The golden ratio also appears in many works of art, both ancient and modern, with Renaissance painters such as Leonardo da Vinci and Michelangelo very good at using the golden ratio to create pleasing compositions, and modern artists such as Salvador Dalí and Jackson Pollock often incorporating the golden ratio into their works. In fact, many art historians believe that the golden ratio is one of the main reasons why certain works of art are considered "great" because they naturally feel balanced and harmonious.
Our music is also another area where the golden ratio seems to be working, and many believe that the golden ratio is the key to creating music with aesthetics, some composers often use the golden ratio to determine the length of individual notes or the spacing between chords, good composers are good at using this ratio to create more appealing rhythmic melodic patterns, the most famous example of the golden ratio in music is the work of Johann Sebastian Bach. Bach is known for his use of complex mathematical patterns in his works, the golden ratio appears in many of his works, and in his famous Goldberg Variations, the overall structure of the work is based on the Fibonacci sequence, a related mathematical concept that also often appears in nature.
Although the golden ratio is universally applied in our art and music, it first appeared in nature, and the most famous example of the golden ratio in nature is the spiral pattern found in shells, such as the nautilus shell.
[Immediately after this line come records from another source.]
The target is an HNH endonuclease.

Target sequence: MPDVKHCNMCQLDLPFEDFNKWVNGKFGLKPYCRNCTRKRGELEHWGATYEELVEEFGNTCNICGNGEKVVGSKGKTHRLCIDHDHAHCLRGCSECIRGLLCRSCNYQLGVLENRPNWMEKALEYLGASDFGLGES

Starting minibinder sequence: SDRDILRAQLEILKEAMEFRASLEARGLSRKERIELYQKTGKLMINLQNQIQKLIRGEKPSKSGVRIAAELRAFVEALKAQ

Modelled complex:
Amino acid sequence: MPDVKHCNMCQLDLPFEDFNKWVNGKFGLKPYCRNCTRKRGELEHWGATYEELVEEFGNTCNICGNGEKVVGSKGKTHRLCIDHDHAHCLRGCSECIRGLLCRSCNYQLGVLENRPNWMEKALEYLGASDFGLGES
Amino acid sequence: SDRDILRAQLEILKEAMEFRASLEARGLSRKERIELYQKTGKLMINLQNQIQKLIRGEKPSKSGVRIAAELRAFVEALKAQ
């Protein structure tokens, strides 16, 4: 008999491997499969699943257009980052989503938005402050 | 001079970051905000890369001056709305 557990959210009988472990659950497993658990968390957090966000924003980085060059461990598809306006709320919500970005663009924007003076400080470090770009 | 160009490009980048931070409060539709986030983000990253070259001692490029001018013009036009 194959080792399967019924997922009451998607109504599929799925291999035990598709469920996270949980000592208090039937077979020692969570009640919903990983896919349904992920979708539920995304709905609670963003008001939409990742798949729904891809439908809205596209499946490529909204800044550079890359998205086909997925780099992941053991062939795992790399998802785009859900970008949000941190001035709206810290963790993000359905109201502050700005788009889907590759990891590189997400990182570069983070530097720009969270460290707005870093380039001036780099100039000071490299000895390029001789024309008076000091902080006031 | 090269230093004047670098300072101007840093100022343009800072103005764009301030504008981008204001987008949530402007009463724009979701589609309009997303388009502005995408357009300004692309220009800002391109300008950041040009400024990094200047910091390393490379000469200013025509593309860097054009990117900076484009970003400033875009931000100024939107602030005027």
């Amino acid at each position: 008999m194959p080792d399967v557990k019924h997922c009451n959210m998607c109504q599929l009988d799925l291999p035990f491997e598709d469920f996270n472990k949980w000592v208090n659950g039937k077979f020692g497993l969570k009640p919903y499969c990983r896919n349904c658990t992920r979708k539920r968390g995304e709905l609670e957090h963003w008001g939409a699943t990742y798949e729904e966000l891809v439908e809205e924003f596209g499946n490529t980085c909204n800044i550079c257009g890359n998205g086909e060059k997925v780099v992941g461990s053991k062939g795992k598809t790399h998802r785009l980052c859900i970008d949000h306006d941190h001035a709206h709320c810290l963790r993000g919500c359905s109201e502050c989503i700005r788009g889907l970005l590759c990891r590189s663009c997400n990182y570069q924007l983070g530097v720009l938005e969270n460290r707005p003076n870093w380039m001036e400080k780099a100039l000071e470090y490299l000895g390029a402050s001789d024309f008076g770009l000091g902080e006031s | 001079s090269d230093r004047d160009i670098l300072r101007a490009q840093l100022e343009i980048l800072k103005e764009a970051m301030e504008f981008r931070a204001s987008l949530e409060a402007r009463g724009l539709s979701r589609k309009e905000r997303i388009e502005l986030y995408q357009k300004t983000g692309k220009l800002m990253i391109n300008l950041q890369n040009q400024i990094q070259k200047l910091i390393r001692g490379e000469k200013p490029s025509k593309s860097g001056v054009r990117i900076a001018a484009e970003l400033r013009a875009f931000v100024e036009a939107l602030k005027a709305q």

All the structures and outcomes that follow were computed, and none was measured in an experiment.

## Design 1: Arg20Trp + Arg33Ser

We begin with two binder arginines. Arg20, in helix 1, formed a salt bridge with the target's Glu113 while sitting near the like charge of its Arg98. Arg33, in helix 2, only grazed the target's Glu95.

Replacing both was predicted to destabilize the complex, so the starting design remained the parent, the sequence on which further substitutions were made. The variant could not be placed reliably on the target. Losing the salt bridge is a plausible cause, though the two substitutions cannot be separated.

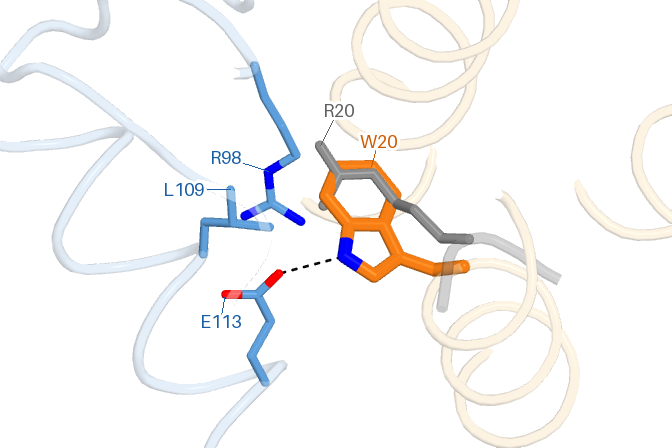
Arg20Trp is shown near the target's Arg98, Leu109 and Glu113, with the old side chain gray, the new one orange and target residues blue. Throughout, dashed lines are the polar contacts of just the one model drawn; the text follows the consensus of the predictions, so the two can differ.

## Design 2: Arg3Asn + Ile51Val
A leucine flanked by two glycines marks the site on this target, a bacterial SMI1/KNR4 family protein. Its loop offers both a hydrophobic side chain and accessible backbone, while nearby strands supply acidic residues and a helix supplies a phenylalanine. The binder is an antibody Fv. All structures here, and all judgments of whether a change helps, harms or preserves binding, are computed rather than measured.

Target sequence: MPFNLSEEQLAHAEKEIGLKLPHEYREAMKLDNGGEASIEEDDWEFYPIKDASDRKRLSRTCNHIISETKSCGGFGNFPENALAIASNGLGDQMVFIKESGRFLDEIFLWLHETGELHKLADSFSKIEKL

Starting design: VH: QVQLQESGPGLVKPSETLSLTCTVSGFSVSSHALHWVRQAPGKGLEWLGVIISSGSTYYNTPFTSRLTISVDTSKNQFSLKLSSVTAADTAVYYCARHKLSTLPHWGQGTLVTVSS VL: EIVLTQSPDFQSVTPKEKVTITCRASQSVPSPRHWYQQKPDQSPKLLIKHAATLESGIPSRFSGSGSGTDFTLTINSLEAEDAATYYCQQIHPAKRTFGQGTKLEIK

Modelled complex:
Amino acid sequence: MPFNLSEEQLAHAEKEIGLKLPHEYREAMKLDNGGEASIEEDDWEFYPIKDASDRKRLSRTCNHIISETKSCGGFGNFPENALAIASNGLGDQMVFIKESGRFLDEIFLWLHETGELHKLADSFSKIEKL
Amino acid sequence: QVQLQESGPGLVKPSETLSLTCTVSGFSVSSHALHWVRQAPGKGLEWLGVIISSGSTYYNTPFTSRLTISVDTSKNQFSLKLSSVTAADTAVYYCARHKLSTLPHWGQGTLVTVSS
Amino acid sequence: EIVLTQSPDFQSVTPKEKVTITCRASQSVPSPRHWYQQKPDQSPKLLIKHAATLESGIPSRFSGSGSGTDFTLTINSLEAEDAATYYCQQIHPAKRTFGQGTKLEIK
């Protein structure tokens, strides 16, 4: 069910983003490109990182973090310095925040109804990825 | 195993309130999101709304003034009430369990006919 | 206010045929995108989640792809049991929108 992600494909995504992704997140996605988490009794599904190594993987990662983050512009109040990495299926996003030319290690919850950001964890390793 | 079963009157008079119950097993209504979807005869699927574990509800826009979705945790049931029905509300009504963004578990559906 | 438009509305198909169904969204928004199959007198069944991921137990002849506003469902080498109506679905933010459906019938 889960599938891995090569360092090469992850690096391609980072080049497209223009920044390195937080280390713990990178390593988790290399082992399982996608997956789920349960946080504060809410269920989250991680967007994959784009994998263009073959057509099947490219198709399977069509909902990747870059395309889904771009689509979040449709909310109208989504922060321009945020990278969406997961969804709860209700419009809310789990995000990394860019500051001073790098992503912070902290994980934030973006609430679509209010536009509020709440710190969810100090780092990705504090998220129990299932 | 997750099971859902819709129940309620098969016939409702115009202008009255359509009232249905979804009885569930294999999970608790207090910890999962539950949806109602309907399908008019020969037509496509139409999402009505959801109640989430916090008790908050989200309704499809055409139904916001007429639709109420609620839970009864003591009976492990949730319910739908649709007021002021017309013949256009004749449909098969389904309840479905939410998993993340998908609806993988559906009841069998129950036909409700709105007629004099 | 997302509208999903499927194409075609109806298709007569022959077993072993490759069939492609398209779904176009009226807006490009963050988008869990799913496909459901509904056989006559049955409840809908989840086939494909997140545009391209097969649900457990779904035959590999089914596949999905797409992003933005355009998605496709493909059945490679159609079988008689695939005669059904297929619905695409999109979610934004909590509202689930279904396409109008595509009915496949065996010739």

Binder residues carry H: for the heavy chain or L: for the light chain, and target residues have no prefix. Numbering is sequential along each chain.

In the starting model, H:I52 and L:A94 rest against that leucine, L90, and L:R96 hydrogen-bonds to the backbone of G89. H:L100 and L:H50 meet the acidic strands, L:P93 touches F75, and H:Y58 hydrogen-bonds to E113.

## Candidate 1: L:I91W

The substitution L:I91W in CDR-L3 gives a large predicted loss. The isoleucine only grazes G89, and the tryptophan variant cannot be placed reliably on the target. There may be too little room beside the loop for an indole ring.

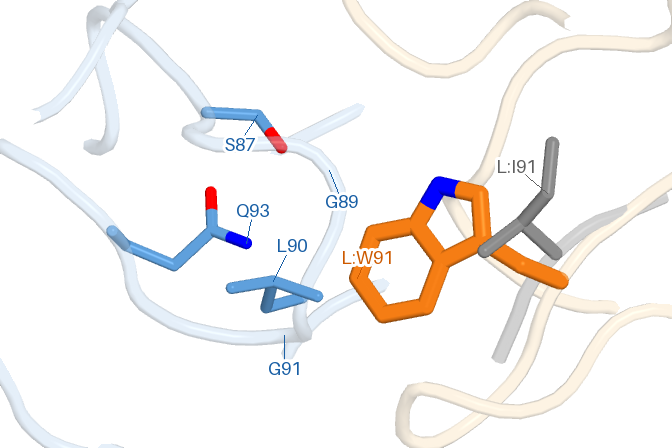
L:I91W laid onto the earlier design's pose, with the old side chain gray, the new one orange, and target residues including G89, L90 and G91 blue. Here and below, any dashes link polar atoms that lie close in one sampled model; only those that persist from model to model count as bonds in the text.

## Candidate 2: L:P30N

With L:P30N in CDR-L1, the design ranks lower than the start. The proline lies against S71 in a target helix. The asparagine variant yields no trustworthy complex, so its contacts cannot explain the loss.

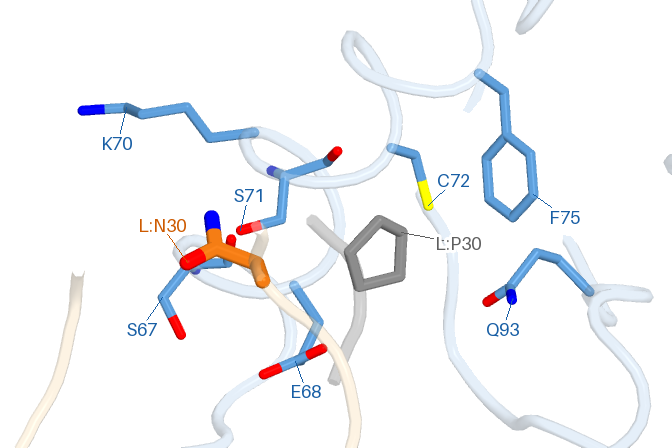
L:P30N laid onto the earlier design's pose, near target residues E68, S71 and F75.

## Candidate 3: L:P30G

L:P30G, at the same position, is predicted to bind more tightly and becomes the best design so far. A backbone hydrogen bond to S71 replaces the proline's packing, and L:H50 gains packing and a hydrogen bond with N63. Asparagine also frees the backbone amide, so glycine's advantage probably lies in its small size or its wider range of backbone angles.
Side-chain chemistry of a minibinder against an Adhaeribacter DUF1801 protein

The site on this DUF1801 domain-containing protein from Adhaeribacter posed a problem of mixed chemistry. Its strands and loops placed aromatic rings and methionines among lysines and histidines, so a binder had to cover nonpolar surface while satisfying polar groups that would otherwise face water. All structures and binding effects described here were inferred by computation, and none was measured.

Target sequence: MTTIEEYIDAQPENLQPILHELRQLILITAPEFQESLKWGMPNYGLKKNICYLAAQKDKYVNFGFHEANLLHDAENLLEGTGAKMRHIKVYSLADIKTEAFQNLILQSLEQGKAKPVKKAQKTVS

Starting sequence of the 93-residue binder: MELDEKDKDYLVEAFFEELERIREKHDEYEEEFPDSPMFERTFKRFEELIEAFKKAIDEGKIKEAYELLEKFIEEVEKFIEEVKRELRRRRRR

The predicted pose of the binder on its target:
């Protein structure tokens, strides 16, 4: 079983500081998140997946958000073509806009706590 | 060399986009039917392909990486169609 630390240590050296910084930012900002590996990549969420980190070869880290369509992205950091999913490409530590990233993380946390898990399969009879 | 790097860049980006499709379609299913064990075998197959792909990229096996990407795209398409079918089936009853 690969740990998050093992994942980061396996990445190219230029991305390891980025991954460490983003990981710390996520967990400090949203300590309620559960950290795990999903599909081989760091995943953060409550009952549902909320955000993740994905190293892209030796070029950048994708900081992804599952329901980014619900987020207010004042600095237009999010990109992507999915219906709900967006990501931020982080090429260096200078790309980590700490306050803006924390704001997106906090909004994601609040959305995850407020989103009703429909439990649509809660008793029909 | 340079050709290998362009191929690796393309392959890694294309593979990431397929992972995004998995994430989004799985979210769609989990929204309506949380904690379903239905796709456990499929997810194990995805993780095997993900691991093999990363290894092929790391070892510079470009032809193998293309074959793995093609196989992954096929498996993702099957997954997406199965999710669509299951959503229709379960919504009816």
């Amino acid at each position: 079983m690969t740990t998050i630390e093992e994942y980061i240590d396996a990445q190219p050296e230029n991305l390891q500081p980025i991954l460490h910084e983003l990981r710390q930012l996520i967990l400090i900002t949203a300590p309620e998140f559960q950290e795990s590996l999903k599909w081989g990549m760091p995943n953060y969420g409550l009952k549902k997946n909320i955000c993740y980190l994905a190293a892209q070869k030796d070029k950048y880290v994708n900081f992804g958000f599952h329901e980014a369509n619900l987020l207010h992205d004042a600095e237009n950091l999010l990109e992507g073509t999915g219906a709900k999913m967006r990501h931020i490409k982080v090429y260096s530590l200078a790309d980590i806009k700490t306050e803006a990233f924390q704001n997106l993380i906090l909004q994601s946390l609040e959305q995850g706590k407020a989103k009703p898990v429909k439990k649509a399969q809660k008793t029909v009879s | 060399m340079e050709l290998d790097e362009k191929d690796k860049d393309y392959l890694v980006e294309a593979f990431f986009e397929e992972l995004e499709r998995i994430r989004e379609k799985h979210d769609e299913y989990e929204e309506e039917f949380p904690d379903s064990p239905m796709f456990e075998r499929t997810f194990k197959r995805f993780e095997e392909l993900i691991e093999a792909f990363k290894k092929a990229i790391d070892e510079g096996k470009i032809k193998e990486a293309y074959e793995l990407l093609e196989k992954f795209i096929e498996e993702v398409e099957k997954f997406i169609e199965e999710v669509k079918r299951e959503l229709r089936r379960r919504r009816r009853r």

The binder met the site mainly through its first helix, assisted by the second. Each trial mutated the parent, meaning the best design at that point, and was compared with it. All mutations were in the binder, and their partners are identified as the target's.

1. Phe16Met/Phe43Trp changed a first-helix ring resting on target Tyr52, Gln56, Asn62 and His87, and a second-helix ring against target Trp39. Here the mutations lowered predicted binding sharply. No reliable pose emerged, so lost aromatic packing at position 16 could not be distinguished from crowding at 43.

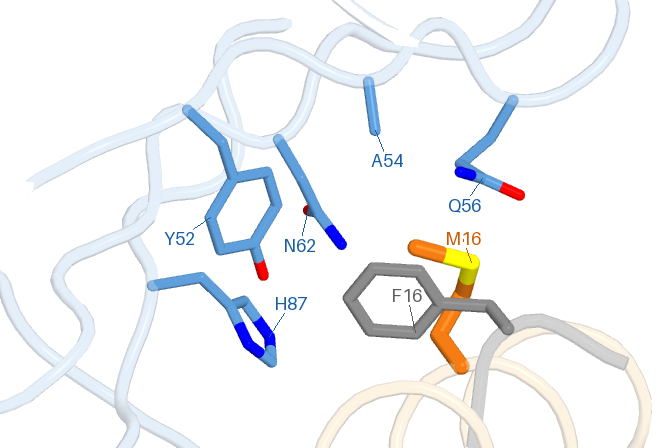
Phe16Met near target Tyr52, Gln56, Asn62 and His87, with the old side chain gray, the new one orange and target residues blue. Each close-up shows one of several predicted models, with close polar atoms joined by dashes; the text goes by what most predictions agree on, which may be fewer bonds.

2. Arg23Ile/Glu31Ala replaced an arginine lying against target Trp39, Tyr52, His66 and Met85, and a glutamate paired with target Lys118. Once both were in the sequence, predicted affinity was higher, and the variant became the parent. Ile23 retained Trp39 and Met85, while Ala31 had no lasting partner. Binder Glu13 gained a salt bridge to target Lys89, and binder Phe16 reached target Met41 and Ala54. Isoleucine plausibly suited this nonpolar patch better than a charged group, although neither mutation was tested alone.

The curve of the shell follows the law of the logarithmic helix, a spiral based on the golden ratio, and as the nautilus grows, new chambers are added to its shell, each of which is one phi coefficient larger than the previous one.
In the branching pattern of various plants, especially trees, the stems of many plants follow a pattern known as the "plant axis", in which the leaves are arranged in a spiral around the stem, and the angle between successive leaves is often a multiple of the golden horn, which is about 137.5 degrees, this arrangement of plants allows the leaves to receive maximum sunlight exposure to minimize competition for resources.
In addition to shells and plants, the golden ratio appears in many other things in nature. For example, the proportions of the human body are also based on the golden ratio, the length of the arm is about 1.618 times the length of the forearm, and the spiral pattern found in galaxies, hurricanes, and even the cochlea of the human is also based on the golden ratio.
Although the golden ratio is common in nature, it remains a mystery to us, and for centuries our scientists and mathematicians have wanted to unravel the mysteries about it, but they still can't fully understand why it appears in so many different areas of nature. Some scientists believe that the golden ratio is simply the result of natural selection, and that organisms that exhibit this ratio may have a survival advantage over those that do not, while others suggest that this ratio may have a deeper meaning, and may reflect some of the underlying mathematical structure of the universe.